**Task**
Every line of the entries below that carries the string "rests" should be copied.

── Stored data

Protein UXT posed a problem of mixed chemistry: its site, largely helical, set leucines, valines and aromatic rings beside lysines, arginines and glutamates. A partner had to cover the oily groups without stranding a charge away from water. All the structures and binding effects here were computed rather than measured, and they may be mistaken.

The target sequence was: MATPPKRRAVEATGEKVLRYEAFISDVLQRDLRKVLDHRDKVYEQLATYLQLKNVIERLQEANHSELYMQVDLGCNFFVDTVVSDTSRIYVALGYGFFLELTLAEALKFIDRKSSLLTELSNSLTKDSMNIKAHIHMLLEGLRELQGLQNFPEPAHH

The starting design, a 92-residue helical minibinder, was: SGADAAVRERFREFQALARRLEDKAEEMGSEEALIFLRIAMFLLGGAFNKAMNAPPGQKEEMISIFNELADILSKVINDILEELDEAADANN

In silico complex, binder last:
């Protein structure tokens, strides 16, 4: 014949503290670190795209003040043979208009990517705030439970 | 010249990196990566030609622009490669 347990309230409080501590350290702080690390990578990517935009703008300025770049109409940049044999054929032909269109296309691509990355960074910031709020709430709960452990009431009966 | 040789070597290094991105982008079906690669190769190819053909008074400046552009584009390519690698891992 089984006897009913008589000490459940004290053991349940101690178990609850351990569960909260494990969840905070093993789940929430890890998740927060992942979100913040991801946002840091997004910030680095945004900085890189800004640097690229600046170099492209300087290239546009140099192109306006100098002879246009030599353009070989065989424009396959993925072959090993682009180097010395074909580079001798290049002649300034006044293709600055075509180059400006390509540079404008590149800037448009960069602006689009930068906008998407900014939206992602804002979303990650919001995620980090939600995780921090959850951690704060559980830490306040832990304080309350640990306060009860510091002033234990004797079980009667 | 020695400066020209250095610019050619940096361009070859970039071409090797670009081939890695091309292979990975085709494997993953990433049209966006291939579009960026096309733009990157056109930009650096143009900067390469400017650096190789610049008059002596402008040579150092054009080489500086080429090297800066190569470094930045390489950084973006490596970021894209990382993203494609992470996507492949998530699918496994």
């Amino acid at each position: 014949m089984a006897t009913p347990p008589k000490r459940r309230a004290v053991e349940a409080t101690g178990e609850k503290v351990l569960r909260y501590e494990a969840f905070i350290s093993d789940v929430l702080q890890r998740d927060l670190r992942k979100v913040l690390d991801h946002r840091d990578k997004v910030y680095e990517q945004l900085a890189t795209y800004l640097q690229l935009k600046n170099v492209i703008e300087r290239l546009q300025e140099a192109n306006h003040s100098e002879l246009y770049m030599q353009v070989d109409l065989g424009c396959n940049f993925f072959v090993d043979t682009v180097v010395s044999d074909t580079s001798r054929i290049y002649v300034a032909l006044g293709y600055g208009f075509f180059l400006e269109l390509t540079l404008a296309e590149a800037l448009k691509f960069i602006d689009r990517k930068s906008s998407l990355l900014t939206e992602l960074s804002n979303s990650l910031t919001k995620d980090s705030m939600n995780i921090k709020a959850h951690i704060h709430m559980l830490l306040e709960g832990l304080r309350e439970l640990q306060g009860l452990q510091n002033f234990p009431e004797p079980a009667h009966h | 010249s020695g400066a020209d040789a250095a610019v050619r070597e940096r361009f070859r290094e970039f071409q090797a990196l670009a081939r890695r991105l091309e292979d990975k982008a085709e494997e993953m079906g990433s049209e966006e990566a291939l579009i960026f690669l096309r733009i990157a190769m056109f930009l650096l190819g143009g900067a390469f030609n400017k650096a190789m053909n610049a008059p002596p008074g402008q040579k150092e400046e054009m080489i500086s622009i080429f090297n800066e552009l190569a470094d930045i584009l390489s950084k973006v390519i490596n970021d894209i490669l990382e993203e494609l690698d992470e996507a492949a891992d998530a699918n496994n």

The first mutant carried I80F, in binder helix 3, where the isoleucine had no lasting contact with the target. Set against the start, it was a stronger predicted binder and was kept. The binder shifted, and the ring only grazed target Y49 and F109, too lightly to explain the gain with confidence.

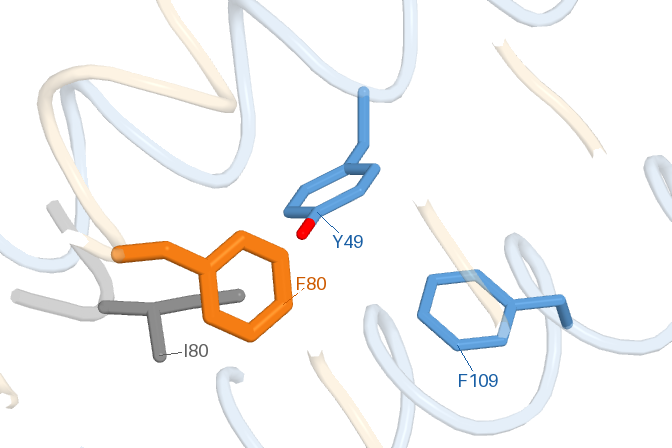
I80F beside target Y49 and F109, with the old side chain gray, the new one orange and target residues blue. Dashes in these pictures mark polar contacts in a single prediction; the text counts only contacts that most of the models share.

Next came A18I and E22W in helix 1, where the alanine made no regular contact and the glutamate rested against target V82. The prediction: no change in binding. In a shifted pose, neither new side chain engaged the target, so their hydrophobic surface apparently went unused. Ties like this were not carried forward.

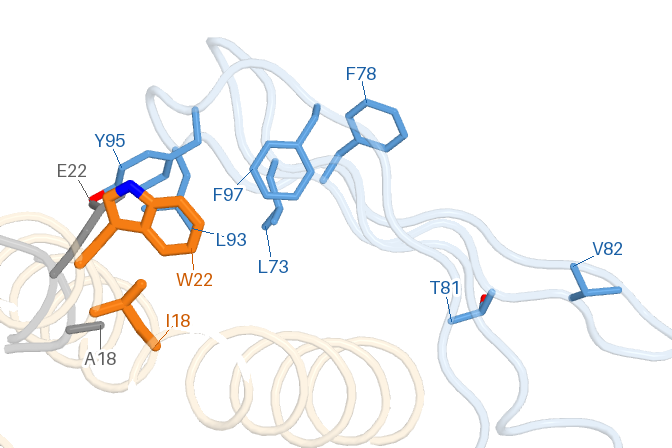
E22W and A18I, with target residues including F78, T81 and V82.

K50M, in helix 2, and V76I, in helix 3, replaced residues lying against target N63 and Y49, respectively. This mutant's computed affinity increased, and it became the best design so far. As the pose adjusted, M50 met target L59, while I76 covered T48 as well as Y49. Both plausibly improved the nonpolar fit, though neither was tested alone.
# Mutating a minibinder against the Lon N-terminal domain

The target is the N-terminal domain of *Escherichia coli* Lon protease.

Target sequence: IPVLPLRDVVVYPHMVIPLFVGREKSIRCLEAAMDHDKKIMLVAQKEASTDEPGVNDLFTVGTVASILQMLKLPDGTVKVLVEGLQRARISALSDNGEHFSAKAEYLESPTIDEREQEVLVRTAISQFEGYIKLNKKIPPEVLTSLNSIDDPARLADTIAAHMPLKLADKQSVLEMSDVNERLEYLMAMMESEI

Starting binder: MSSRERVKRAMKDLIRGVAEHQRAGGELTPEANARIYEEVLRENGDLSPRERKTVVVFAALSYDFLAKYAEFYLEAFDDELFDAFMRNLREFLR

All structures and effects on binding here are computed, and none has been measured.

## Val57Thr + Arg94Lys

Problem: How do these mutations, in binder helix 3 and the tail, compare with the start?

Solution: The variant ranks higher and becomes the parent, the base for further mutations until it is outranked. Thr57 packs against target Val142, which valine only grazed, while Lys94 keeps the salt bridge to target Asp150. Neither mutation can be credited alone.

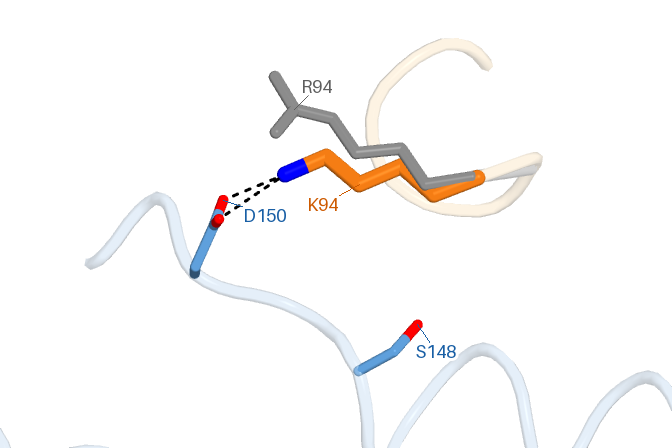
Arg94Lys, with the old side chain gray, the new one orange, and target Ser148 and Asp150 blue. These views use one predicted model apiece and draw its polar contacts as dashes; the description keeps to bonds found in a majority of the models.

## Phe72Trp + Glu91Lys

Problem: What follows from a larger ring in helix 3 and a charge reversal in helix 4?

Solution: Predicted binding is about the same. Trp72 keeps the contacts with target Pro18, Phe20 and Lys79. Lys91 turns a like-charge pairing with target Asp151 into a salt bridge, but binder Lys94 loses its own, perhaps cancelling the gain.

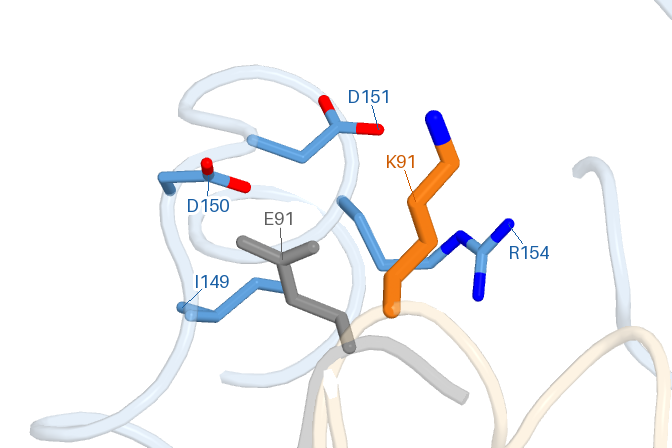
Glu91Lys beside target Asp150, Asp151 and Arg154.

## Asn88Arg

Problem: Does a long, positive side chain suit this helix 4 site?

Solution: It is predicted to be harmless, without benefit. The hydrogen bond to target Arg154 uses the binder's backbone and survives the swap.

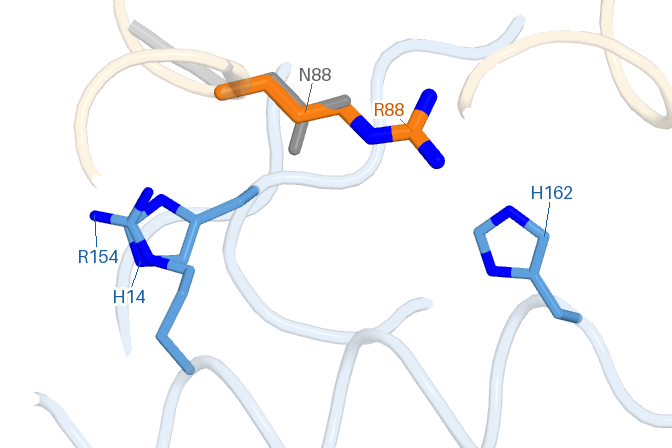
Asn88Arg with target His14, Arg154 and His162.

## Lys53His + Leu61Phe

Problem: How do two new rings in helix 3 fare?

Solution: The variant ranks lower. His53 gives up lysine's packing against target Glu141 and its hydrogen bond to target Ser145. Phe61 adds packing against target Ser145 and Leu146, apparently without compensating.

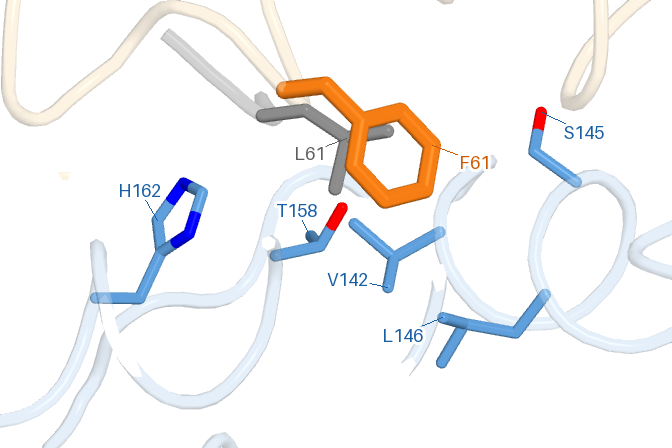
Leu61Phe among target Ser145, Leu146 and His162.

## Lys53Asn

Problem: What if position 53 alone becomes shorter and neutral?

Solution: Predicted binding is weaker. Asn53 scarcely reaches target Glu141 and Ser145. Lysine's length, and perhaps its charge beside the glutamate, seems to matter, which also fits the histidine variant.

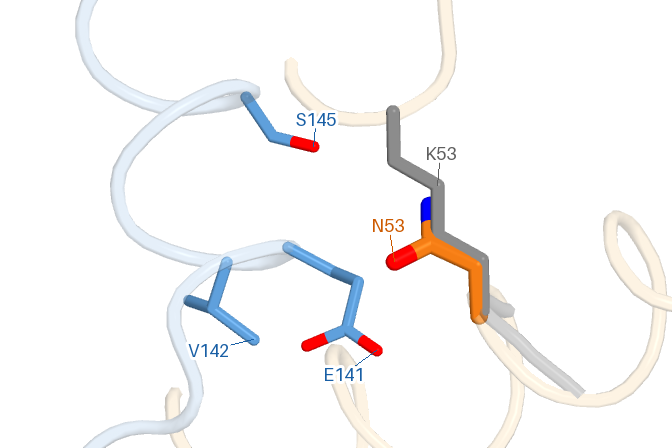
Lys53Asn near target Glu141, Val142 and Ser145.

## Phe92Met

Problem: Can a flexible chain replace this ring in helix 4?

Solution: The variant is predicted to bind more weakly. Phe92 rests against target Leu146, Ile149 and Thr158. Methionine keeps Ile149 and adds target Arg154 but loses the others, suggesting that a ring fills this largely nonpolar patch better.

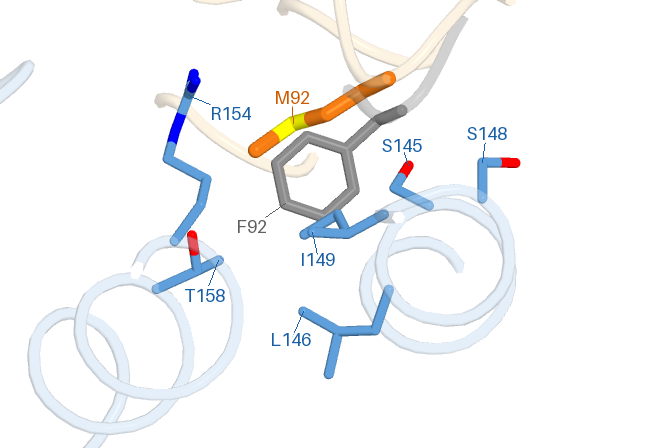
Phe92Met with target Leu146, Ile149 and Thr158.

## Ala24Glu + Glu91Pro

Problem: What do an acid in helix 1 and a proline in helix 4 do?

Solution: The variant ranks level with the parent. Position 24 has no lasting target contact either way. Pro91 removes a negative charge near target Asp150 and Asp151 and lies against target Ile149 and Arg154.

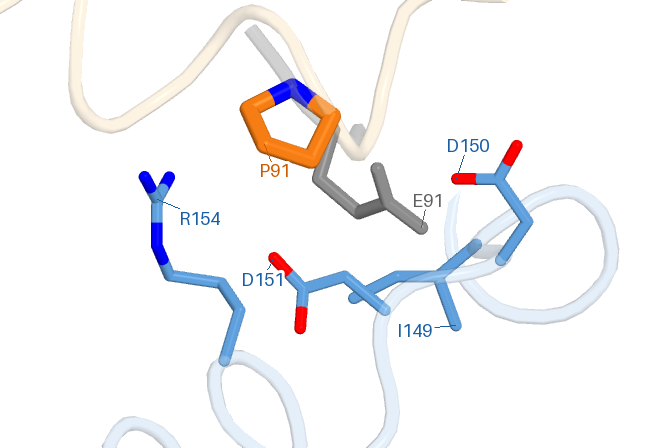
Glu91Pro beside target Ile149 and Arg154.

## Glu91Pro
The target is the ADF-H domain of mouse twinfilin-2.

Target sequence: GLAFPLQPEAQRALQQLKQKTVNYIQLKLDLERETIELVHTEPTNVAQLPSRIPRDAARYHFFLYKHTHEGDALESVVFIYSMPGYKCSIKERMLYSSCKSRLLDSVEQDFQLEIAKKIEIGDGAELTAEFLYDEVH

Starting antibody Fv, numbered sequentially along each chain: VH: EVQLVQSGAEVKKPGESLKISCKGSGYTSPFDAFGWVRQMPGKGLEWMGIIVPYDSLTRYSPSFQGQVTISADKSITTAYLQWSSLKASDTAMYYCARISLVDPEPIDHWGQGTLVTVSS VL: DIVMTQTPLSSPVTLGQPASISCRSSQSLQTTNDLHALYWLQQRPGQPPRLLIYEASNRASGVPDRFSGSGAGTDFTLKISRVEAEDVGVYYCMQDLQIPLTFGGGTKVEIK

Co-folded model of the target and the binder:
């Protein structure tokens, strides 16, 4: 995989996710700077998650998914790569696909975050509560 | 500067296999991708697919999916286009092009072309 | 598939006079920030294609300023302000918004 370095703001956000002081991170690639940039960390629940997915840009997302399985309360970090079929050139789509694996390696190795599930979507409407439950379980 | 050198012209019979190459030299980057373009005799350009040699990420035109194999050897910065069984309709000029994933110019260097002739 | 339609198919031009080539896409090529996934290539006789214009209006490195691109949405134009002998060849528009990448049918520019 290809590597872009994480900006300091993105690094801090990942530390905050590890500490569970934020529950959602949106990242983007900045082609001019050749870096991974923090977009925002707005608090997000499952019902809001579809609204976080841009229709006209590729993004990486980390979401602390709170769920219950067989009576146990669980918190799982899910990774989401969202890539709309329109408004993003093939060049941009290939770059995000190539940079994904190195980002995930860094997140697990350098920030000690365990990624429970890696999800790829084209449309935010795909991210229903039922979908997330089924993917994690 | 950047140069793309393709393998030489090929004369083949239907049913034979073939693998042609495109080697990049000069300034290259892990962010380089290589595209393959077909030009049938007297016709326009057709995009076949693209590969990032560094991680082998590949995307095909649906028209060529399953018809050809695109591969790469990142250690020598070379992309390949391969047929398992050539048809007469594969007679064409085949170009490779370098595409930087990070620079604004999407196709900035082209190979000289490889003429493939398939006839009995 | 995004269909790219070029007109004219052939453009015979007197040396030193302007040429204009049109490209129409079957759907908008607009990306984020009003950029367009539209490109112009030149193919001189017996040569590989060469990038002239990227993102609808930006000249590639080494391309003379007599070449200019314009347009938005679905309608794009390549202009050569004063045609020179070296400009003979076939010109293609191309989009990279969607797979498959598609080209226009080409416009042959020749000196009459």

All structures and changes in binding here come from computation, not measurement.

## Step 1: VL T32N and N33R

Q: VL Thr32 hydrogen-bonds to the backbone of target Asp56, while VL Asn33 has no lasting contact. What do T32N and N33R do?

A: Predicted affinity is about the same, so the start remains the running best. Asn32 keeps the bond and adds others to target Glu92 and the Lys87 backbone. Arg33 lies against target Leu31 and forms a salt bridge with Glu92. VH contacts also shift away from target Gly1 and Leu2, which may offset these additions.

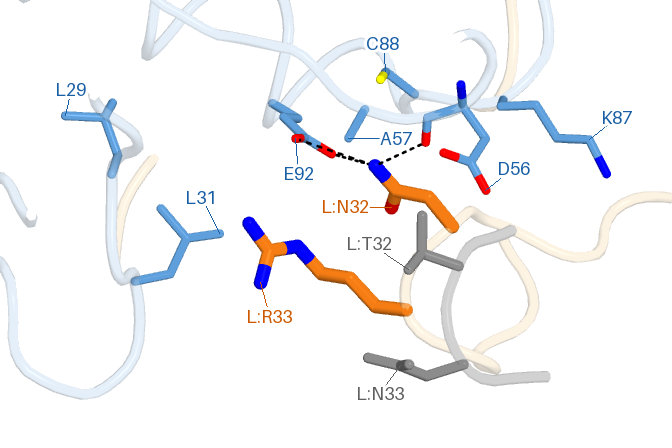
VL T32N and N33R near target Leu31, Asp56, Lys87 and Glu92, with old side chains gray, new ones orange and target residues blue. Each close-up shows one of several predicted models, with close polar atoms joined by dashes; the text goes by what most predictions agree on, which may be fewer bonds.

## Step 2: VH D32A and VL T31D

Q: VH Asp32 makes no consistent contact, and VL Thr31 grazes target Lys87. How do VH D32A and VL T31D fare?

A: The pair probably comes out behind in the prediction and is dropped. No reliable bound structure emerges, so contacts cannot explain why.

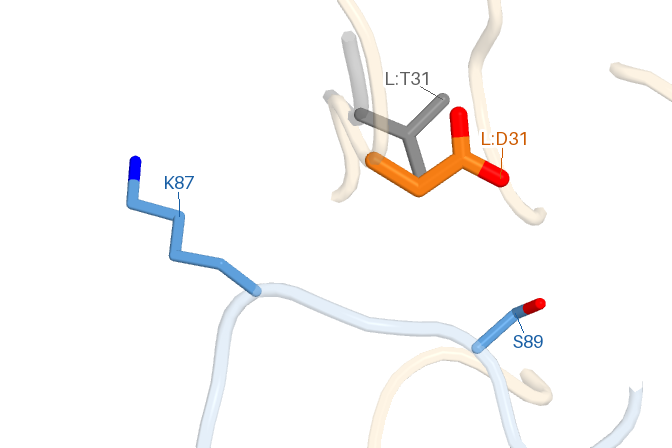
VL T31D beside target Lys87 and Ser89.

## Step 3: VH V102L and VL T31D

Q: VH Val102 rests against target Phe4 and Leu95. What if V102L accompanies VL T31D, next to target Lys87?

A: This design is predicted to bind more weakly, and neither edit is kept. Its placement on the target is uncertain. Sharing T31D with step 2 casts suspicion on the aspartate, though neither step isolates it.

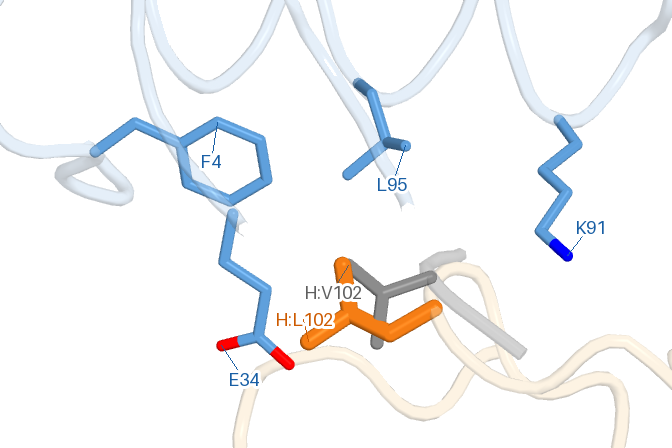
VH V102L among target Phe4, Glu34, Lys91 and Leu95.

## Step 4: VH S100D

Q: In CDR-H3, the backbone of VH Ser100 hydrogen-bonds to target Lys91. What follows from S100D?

────

**Problem solution**
Solution: The variant is predicted to bind more weakly. Phe92 rests against target Leu146, Ile149 and Thr158. Methionine keeps Ile149 and adds target Arg154 but loses the others, suggesting that a ring fills this largely nonpolar patch better.
Q: VH Val102 rests against target Phe4 and Leu95. What if V102L accompanies VL T31D, next to target Lys87?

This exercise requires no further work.